- THE RECORDS:

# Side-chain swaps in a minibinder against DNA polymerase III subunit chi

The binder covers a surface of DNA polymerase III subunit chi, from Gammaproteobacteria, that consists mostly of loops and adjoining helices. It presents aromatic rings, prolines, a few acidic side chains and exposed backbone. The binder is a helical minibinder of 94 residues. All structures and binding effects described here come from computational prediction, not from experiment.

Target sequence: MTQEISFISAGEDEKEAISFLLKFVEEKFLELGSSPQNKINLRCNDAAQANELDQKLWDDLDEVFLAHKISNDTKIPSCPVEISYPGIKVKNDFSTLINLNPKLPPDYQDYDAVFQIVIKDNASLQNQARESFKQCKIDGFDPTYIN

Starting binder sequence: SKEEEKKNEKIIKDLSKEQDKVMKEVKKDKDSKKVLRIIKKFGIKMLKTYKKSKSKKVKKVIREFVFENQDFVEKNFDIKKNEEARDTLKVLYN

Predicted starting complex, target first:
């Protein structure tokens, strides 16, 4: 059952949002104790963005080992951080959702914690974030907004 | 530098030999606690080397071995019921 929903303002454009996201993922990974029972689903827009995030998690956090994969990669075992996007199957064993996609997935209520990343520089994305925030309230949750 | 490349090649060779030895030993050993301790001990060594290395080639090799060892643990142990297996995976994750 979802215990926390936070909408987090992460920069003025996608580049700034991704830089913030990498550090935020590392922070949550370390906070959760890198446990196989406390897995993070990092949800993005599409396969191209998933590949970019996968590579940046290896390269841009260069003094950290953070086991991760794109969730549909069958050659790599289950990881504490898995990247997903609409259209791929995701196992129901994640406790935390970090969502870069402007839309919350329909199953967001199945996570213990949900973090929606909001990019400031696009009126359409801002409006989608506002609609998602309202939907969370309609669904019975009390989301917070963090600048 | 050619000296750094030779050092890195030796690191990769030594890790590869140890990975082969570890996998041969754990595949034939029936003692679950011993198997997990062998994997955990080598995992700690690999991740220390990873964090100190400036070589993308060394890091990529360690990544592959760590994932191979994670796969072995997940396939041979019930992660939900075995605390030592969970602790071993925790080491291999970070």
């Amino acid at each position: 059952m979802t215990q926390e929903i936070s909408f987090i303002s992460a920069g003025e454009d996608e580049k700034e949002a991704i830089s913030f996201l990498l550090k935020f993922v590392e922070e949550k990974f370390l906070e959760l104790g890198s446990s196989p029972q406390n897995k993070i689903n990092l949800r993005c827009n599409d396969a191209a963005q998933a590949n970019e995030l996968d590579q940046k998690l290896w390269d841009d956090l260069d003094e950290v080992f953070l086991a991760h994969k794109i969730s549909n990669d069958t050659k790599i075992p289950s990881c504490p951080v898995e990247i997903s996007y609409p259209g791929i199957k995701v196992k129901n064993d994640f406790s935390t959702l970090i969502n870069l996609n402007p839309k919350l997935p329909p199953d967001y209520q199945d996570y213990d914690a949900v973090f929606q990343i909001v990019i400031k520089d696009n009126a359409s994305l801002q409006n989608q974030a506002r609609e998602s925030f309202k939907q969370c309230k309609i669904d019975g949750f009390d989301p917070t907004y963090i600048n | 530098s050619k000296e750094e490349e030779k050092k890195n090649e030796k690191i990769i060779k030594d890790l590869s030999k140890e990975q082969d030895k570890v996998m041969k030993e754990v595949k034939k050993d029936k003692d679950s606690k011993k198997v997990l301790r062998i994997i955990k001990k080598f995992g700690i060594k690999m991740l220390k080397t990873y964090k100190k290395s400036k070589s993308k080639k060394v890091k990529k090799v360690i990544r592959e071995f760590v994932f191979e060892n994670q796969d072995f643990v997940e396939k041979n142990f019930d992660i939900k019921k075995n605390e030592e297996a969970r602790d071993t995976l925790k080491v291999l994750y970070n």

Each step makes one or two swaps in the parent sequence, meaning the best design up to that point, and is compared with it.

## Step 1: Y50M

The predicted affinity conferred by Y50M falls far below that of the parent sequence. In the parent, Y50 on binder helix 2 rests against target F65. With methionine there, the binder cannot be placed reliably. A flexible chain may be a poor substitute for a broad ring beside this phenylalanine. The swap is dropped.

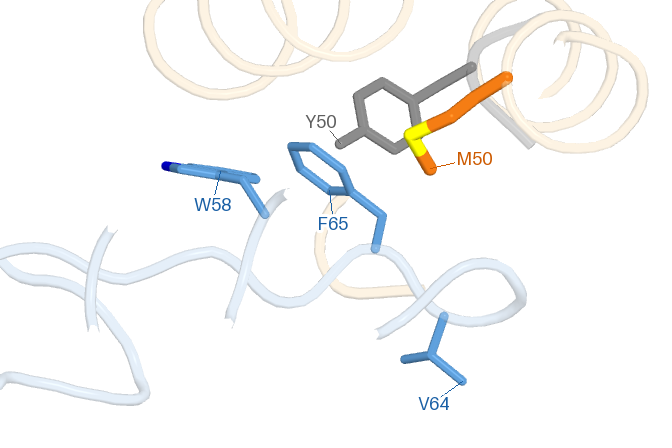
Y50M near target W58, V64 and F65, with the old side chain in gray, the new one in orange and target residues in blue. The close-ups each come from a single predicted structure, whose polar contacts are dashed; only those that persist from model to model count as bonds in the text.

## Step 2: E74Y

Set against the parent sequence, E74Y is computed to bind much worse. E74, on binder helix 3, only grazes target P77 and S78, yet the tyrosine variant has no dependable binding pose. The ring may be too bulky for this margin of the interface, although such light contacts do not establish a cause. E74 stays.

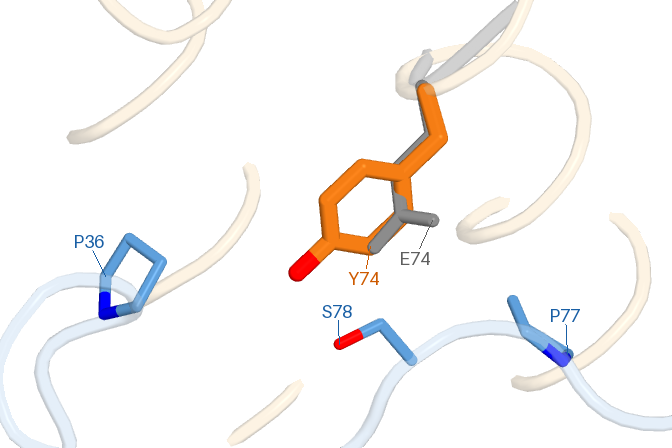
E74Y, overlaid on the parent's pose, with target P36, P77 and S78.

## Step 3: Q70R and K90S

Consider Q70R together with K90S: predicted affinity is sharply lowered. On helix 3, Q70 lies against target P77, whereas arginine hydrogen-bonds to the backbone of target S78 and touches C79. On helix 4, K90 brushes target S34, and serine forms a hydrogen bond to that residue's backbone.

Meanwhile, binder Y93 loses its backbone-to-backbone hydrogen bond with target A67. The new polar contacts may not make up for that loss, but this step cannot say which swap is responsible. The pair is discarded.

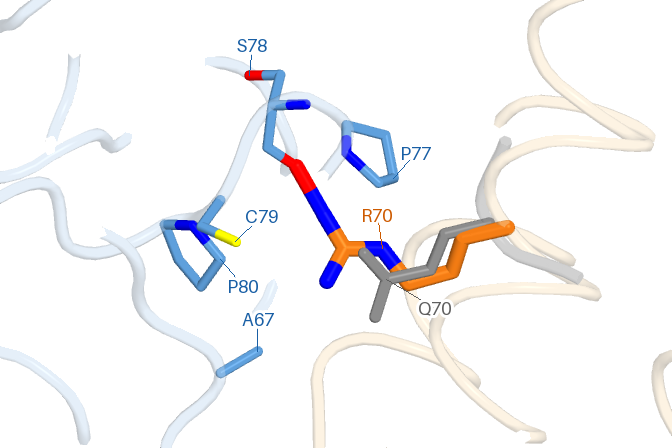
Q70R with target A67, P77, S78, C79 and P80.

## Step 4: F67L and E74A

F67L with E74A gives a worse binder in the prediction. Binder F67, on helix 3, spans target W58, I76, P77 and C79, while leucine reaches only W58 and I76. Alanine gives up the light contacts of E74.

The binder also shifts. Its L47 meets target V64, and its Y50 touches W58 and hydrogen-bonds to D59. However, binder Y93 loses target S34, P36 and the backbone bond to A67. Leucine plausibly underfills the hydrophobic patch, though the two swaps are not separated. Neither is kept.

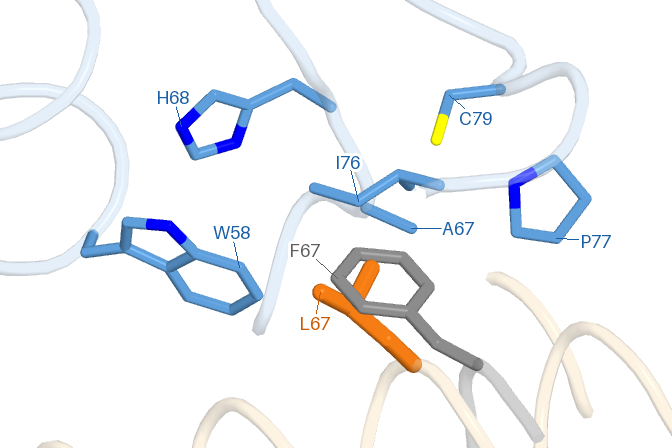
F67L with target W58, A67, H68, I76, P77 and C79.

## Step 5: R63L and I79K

- TO DO: For each line of the material that includes the word "affinity", make a copy.

- ANSWER FOR THIS EXERCISE:
The predicted affinity conferred by Y50M falls far below that of the parent sequence. In the parent, Y50 on binder helix 2 rests against target F65. With methionine there, the binder cannot be placed reliably. A flexible chain may be a poor substitute for a broad ring beside this phenylalanine. The swap is dropped.
Consider Q70R together with K90S: predicted affinity is sharply lowered. On helix 3, Q70 lies against target P77, whereas arginine hydrogen-bonds to the backbone of target S78 and touches C79. On helix 4, K90 brushes target S34, and serine forms a hydrogen bond to that residue's backbone.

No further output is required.